──────── Given entries ────────
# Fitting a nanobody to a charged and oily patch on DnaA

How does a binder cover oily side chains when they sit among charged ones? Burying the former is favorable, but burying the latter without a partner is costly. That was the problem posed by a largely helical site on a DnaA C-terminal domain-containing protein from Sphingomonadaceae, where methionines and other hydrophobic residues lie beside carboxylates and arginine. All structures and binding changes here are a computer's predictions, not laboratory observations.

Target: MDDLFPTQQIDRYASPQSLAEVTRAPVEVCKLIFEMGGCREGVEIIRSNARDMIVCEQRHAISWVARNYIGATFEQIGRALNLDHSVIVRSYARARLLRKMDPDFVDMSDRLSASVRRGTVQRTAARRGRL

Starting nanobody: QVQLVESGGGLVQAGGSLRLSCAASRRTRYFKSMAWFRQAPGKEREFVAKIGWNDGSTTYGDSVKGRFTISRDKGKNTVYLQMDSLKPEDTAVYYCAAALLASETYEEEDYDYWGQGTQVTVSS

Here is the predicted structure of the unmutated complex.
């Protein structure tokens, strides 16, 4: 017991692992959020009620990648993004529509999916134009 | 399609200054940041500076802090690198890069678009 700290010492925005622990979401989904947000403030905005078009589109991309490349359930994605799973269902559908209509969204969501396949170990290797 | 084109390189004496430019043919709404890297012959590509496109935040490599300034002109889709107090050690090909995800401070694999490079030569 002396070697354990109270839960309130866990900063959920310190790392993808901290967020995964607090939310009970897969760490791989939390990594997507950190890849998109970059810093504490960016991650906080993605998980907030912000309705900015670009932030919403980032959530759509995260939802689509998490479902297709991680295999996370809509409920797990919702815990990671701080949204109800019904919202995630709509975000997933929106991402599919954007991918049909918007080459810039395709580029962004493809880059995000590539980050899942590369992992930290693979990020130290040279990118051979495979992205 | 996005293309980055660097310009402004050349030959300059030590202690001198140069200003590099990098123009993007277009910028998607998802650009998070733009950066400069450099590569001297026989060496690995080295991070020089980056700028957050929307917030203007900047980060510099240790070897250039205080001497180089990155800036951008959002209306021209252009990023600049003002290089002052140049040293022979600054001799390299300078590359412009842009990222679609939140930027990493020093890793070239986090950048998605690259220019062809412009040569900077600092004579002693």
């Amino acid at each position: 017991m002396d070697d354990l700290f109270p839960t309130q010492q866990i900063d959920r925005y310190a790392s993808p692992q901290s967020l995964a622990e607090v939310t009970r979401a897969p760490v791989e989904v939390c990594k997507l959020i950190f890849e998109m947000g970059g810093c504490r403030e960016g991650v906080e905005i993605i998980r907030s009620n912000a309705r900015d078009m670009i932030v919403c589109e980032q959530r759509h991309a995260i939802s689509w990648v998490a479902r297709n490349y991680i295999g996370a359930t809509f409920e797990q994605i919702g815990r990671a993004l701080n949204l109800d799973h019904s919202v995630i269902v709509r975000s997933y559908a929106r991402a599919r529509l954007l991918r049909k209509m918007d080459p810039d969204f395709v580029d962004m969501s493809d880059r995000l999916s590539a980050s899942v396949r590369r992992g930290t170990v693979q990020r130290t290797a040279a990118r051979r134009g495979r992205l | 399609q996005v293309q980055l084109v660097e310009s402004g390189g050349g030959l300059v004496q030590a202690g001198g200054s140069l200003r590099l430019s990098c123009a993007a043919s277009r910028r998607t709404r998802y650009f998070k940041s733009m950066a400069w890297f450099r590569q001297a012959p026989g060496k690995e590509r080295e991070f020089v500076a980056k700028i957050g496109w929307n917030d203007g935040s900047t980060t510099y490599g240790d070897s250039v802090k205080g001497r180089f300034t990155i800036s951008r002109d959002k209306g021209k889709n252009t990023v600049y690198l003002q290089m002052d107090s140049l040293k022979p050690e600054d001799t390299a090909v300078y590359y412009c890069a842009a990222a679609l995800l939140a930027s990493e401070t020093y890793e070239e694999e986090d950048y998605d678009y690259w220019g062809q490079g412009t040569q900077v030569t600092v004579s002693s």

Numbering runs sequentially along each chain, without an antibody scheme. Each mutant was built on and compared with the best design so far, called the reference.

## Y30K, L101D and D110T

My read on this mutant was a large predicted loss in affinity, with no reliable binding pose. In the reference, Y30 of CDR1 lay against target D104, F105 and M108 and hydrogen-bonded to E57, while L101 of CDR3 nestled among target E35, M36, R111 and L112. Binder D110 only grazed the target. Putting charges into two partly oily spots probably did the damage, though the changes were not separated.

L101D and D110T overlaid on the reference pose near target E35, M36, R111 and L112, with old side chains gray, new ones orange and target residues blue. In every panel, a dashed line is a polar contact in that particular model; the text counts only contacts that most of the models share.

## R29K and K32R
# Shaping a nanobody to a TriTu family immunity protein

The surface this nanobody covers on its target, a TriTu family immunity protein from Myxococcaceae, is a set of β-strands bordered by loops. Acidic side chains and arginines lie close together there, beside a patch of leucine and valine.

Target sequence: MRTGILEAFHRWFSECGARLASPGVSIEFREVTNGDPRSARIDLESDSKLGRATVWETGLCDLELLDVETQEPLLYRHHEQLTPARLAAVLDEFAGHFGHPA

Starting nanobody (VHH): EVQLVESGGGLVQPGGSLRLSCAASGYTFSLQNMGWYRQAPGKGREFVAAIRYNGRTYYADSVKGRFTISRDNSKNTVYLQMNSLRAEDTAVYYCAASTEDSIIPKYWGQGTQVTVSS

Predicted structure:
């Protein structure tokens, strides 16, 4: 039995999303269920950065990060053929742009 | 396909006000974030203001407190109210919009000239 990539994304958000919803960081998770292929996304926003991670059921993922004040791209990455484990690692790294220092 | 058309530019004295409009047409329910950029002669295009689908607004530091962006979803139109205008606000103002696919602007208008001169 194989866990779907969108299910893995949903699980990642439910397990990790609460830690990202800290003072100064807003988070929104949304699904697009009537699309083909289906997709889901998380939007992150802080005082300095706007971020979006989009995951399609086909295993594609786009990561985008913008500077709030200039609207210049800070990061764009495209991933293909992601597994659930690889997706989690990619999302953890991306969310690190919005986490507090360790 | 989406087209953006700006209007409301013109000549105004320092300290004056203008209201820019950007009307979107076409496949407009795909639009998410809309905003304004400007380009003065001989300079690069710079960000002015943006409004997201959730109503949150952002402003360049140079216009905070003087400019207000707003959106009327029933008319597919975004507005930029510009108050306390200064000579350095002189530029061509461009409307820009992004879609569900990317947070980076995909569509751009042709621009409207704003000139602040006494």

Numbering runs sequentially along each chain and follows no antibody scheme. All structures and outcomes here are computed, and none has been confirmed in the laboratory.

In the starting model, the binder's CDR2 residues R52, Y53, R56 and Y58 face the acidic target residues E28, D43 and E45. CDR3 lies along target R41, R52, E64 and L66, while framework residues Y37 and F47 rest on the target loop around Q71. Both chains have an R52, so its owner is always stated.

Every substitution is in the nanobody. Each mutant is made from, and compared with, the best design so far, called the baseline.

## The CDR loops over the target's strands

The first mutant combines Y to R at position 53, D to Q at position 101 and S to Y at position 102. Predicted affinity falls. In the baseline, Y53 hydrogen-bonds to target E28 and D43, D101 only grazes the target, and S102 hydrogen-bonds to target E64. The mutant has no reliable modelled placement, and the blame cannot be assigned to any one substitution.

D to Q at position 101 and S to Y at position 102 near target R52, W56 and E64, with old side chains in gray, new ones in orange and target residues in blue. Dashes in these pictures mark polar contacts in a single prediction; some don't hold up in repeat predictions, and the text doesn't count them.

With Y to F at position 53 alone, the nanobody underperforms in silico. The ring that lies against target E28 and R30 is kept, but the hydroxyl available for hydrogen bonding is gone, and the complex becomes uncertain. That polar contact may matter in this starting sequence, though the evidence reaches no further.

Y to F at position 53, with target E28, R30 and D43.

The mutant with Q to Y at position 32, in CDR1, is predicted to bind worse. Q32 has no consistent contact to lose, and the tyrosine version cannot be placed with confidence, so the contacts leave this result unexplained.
────────
Task prompt: Please return exactly the lines from the opening line of the data above through the line with "Here is the", both included and nothing else.

Exercise response:
# Fitting a nanobody to a charged and oily patch on DnaA

How does a binder cover oily side chains when they sit among charged ones? Burying the former is favorable, but burying the latter without a partner is costly. That was the problem posed by a largely helical site on a DnaA C-terminal domain-containing protein from Sphingomonadaceae, where methionines and other hydrophobic residues lie beside carboxylates and arginine. All structures and binding changes here are a computer's predictions, not laboratory observations.

Target: MDDLFPTQQIDRYASPQSLAEVTRAPVEVCKLIFEMGGCREGVEIIRSNARDMIVCEQRHAISWVARNYIGATFEQIGRALNLDHSVIVRSYARARLLRKMDPDFVDMSDRLSASVRRGTVQRTAARRGRL

Starting nanobody: QVQLVESGGGLVQAGGSLRLSCAASRRTRYFKSMAWFRQAPGKEREFVAKIGWNDGSTTYGDSVKGRFTISRDKGKNTVYLQMDSLKPEDTAVYYCAAALLASETYEEEDYDYWGQGTQVTVSS

Here is the predicted structure of the unmutated complex.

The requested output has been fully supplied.